China reported its first case of the infectious disease on Friday in Chongqing, a municipality in southwestern part of the country. The patient has been isolated and the risk of an outbreak is low, the local health commission said in a statement on its website.
Despite the reassurance, an official at the Chinese Center for Disease Control and Prevention suggested extreme steps to dodge the virus that has caused an onslaught of infections worldwide since an outbreak was reported in Europe in May.
“To prevent possible monkeypox infection and as part of our healthy lifestyle, it is recommended that one, you do not have direct skin-to-skin contact with foreigners,” Wu Zunyou, chief epidemiologist at the CCDC, said on his official Weibo page on Saturday.
Not racial
Monkeypox has been diagnosed in more than 52,000 people, mainly men, in 102 countries and led to at least 18 deaths, according to the World Health Organization. It is generally spread via close contact, such as touching a contaminated object or one of the skin lesions that are a symptom of the disease. There’s no evidence of a racial component.

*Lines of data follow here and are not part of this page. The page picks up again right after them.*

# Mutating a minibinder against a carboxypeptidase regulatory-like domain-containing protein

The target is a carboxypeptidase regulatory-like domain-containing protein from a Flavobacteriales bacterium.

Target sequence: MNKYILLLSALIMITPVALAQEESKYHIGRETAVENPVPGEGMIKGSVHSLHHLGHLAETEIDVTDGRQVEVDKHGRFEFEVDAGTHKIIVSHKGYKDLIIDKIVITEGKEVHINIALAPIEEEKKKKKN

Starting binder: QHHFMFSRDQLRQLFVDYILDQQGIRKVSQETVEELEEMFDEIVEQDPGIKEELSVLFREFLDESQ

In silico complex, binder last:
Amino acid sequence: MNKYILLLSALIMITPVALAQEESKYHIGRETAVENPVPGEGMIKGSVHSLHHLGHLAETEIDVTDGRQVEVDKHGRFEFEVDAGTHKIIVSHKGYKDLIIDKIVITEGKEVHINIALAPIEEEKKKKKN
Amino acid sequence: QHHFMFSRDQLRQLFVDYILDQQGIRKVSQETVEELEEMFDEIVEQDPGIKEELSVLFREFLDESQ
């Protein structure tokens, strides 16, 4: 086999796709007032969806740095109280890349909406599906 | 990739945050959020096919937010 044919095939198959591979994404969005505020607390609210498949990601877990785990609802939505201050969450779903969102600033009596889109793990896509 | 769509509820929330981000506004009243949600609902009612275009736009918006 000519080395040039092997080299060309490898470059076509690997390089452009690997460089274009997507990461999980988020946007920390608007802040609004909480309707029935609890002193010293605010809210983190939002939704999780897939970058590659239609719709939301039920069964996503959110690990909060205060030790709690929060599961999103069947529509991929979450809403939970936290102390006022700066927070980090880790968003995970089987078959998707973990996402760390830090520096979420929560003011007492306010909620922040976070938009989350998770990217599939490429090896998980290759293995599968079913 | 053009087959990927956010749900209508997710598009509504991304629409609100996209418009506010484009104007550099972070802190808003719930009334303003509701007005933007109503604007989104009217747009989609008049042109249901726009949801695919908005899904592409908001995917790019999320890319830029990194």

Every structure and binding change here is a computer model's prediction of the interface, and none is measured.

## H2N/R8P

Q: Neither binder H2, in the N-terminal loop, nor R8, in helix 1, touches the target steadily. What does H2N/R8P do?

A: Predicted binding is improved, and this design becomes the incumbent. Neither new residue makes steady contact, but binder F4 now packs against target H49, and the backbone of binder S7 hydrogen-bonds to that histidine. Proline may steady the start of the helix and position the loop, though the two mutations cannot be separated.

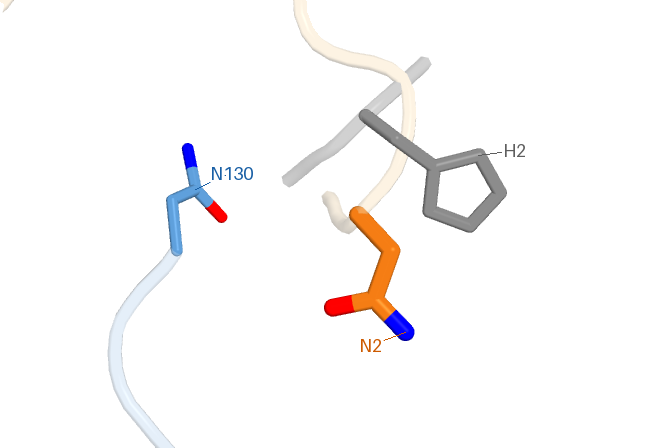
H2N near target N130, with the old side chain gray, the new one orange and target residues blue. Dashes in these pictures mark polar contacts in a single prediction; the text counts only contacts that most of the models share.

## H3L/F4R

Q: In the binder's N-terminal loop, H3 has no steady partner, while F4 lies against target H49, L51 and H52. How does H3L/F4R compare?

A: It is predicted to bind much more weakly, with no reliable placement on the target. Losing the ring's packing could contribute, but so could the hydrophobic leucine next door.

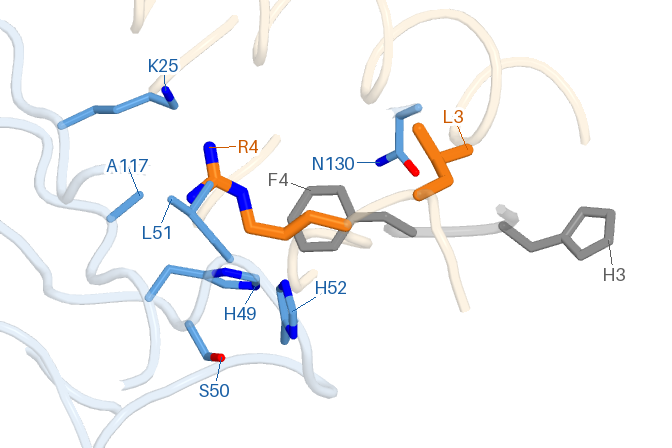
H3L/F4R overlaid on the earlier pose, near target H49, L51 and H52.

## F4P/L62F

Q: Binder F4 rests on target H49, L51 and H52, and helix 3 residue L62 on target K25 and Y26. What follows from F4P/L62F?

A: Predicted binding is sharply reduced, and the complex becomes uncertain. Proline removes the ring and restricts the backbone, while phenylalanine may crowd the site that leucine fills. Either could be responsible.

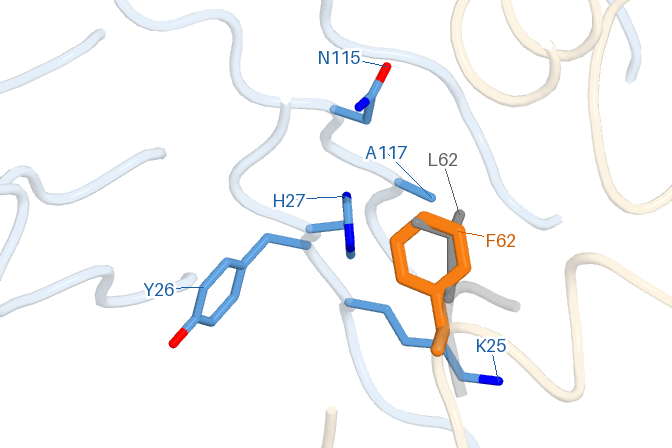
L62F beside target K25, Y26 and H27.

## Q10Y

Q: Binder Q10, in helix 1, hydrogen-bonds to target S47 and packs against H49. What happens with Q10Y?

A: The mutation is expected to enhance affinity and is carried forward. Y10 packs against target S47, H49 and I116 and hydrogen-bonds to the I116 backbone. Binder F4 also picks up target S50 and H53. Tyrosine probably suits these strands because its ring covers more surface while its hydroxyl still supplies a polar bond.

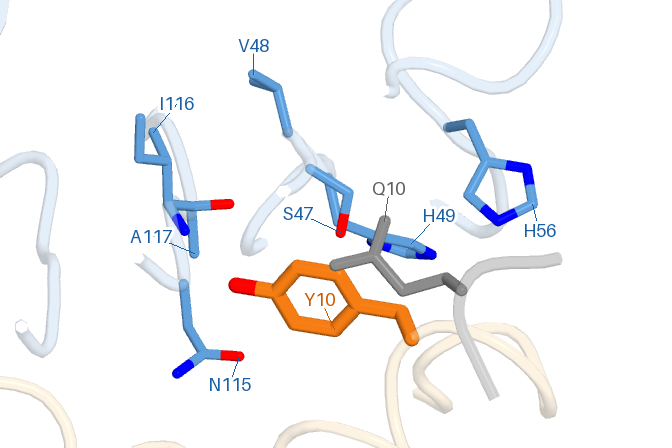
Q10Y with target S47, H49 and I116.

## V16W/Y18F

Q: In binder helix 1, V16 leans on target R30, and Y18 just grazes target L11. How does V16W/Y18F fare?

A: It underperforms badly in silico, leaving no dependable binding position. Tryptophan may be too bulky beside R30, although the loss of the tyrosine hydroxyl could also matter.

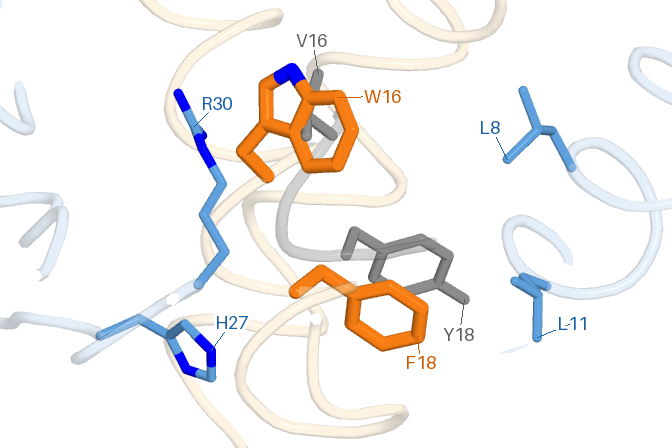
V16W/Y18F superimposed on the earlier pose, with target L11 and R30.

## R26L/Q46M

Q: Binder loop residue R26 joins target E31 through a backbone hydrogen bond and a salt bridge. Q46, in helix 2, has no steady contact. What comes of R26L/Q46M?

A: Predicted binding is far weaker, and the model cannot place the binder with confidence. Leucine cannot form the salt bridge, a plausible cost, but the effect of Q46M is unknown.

China’s zero tolerance approach to Covid, including restrictions that curbed international travel, may have limited its exposure to the burgeoning global outbreak. The idea that foreigners could be spreading it, however, was offensive to many.
The announcement makes everyone feel angry, said a teacher from the UK in Shandong province, who asked not to be identified discussing sensitive issues. While racism happen everywhere, in most countries people know its wrong and they speak out about it, the teacher said. But in China, the drumbeat that foreigners are dangerous is continuous, they said, describing it as state-sponsored racism.
AIDS comparison
Wu cited past transmission in justifying his remarks, saying the disease spread from Europe and North America to the Western Pacific, including Australia, Singapore, Japan and Thailand. Then Hong Kong and mainland China reported infections, he said.
“The spread of AIDS was like this, and the spread of monkeypox epidemics currently reported is similar,” Wu wrote.
The blog post also warned against direct contact with the skin of people who returned from abroad within three weeks. People should also disinfect or place a disposable cover on toilet seats if using them in public or hotel washroom facilities, he said.
“It’s necessary and very important to strengthen the monitoring and prevention of monkeypox epidemic at the social level,” Wu added.